Pakistan's Indus River Plays Host To A Rare Creature You Won't Find Anywhere Else

In 2022, Pakistan underwent catastrophic flooding, destroying farms and villages (per CNN). The toll on humanity has been catastrophic, killing thousands and displacing millions more. With water levels rising during the 2022 floods, no one is yet sure of the impact the disaster will have on wildlife. But some animals might actually benefit from the floods, especially in one flooded area, the Indus River. It's home to a super rare species of dolphin that is found nowhere else in the world.

Despite strict dolphin conservation efforts implemented in the 1970s, these rules didn't save the Indus River dolphins from the many challenges of having to live in proximity to humans (per the International Whaling Commission). According to NOAA Fisheries, these rare mammals have been protected by the Endangered Species Act since 1991. The International Whaling Commission's yearly surveys of the Indus River dolphins showed that in 2001, there were only about 965 of these dolphins left. Their numbers more than doubled to 1,987 by 2017.

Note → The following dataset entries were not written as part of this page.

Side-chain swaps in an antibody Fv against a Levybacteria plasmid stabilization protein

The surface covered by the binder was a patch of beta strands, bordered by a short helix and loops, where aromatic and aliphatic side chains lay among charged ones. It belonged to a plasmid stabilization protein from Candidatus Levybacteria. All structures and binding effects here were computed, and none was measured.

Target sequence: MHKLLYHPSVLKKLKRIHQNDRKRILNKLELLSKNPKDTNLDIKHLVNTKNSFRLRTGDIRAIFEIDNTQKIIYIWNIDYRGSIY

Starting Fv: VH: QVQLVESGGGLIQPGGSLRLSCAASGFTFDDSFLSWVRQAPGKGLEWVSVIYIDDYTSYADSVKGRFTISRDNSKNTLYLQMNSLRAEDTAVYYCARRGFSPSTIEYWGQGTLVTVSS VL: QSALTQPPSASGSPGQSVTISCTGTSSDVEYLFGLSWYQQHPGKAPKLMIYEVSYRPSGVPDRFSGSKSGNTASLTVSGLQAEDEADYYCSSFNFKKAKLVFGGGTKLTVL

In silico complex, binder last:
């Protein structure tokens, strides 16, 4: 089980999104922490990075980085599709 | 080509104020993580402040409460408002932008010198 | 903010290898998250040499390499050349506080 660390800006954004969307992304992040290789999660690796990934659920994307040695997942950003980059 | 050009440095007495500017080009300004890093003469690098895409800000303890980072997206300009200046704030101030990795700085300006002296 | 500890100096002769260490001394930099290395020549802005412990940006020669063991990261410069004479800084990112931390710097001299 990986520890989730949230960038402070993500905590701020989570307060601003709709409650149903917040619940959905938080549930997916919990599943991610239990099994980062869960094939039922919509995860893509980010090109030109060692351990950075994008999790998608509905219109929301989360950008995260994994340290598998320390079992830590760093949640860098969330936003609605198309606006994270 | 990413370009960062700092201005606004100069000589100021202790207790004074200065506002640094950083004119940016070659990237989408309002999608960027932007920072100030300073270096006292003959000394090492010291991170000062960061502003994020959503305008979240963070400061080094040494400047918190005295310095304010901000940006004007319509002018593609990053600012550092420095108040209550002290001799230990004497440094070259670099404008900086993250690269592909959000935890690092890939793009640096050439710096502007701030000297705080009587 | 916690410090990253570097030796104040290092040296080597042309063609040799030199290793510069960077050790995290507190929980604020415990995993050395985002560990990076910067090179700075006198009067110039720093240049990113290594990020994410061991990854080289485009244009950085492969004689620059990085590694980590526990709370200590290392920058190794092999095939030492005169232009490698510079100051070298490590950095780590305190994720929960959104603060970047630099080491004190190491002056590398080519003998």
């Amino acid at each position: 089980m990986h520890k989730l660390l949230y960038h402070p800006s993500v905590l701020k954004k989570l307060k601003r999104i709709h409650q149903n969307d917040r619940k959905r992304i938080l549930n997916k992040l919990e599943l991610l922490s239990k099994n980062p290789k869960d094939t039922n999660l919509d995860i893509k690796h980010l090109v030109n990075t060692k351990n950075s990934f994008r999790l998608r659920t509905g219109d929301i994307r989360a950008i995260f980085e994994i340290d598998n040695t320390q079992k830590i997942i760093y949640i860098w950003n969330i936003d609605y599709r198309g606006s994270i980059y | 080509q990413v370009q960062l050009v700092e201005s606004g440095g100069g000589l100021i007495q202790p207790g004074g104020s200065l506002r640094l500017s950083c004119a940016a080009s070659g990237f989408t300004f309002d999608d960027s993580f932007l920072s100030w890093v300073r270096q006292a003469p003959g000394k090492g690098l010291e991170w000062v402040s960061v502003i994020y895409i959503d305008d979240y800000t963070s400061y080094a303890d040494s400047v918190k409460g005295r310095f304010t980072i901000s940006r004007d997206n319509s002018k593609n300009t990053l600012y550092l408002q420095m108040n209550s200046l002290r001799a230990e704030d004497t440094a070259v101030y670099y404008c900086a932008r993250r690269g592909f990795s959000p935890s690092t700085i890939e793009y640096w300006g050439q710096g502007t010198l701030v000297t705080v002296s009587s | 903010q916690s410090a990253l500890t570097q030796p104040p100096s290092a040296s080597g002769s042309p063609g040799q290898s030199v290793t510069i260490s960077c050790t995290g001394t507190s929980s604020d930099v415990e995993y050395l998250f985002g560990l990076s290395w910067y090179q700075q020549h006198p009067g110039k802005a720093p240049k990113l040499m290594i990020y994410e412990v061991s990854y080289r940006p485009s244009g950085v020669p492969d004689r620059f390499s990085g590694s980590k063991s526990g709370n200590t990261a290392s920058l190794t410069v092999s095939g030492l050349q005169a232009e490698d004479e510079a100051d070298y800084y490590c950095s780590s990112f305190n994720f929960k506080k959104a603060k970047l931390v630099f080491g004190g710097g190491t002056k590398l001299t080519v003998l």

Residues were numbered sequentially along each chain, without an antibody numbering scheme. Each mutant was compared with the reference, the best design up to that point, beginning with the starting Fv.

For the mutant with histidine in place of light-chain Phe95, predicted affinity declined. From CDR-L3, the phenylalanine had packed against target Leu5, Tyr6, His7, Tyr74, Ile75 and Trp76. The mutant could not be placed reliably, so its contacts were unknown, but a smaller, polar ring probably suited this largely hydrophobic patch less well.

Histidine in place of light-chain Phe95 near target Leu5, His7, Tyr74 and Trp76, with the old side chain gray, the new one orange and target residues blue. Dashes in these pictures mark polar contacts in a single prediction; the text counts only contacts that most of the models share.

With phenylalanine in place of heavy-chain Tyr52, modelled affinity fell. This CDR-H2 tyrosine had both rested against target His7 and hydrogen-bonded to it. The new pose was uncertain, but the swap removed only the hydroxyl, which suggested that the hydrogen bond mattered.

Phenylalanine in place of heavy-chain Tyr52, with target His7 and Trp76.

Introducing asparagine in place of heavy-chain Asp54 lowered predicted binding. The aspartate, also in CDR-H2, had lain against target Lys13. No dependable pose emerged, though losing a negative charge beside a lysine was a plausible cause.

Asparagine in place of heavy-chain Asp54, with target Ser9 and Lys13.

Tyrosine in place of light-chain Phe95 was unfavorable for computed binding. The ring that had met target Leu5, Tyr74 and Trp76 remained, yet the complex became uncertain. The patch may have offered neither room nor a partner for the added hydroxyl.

Boats make it hard for dolphins to hear each other

The World Wide Fund for Nature Pakistan reports that even though they're supposed to be protected, the 2010s have still been a deadly time for Indus River dolphins, which are constantly getting caught up in fishing nets. NOAA Fisheries reports that the Indus River dolphins are usually between 7 feet to 8.5 feet long — females are usually bigger than males — but what they're really known for is their "melon" heads. The big round foreheads help the dolphins' hearing, which is crucial to the way they explore their surroundings and communicate with other dolphins. These freshwater creatures tend to live in pairs or sometimes in families of up to 10 dolphins, but they avoid boats and people.

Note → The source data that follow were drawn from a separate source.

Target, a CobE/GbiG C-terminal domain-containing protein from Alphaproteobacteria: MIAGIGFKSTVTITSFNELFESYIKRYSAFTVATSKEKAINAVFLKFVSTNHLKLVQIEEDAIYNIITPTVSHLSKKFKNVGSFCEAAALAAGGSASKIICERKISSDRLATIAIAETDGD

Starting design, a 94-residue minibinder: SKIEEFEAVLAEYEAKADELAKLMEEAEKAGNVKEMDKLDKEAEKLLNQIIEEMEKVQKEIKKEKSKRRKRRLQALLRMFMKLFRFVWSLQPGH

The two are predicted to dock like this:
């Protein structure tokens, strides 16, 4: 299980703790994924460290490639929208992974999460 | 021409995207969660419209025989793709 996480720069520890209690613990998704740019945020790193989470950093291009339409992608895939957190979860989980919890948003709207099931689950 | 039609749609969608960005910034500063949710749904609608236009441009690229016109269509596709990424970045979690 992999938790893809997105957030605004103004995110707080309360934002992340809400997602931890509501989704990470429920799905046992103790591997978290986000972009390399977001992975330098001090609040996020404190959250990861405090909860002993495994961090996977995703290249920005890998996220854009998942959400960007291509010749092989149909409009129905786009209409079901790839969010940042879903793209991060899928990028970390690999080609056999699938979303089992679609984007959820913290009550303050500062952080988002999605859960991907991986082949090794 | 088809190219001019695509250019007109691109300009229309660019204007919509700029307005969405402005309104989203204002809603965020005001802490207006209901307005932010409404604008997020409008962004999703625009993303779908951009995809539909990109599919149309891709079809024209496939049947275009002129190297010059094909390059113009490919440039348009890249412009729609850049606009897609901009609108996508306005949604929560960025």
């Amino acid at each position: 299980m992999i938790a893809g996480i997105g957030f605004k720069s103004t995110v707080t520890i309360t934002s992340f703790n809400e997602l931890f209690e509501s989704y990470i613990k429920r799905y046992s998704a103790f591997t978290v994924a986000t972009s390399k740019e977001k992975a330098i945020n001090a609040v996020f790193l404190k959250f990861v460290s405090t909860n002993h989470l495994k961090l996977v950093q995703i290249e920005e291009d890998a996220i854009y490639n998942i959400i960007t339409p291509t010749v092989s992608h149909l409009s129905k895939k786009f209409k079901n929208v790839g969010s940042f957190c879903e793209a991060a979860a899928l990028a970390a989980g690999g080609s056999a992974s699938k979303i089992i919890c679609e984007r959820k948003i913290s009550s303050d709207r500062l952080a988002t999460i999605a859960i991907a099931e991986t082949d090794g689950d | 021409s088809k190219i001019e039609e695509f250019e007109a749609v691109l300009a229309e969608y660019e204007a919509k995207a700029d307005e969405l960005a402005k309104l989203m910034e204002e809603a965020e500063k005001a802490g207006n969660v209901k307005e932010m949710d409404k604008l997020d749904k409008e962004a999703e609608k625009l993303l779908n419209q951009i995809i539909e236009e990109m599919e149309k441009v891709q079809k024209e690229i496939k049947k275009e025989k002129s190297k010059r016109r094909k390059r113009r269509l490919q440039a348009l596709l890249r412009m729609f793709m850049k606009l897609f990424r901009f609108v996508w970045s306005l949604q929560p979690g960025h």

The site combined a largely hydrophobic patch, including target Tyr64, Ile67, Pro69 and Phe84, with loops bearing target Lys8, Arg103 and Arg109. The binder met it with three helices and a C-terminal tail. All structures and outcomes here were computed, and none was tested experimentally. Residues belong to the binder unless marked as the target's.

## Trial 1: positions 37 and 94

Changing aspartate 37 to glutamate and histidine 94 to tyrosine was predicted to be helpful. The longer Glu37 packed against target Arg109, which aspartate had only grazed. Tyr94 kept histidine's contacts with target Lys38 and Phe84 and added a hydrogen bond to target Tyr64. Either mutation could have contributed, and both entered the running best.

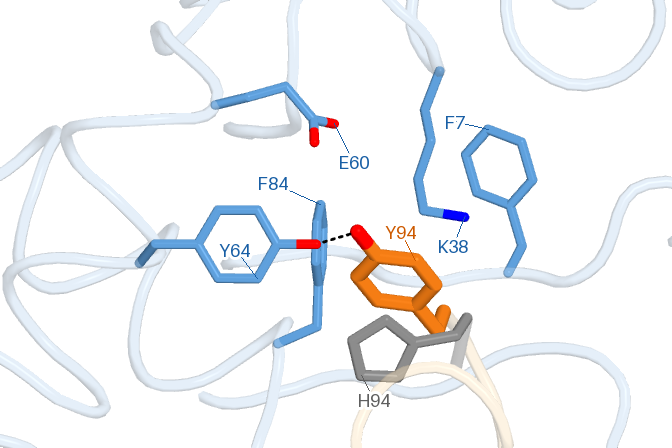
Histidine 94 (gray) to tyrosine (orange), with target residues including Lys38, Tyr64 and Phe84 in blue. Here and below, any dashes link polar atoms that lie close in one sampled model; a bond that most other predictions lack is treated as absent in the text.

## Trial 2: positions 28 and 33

Boats still cause myriad problems for the Indus River dolphin because they can easily get snared in fishing nets. As these boats drive loudly along the Indus River, dolphins can have trouble communicating with each other, even with their big melon heads to help them hear.

The dolphins are legally protected but still face lots of challenges

World Wide Fund for Nature Pakistan reports that Indus River dolphins are functionally blind, so they really rely on their hearing. Unfortunately, some dolphins have lost their hearing altogether after long-term exposure to underwater industrial activity, according to NOAA Fisheries. The creatures also like to swim on their sides, twisting in a corkscrew motion to breathe air every minute or so while skimming the water. Since they spend all their time in the water, they're susceptible to hazardous chemicals that leak in, which sometimes kill dolphins. Water pollution has affected their health and stress levels, too, per Britannica

The dolphins are still subject to hunting. They're also blocked from freely roaming their habitat when people build dams in the river. The Indus River dolphins are fond of murky water and stick to the most shallow parts of the river (per NOAA Fisheries). Except for flood season, that is. With water swelling to flood dry land, the Indus River dolphins can easily swim to other rivers. As Pakistan underwent severe flooding in 2022, who knows what new territories these one-of-a-kind dolphins will discover.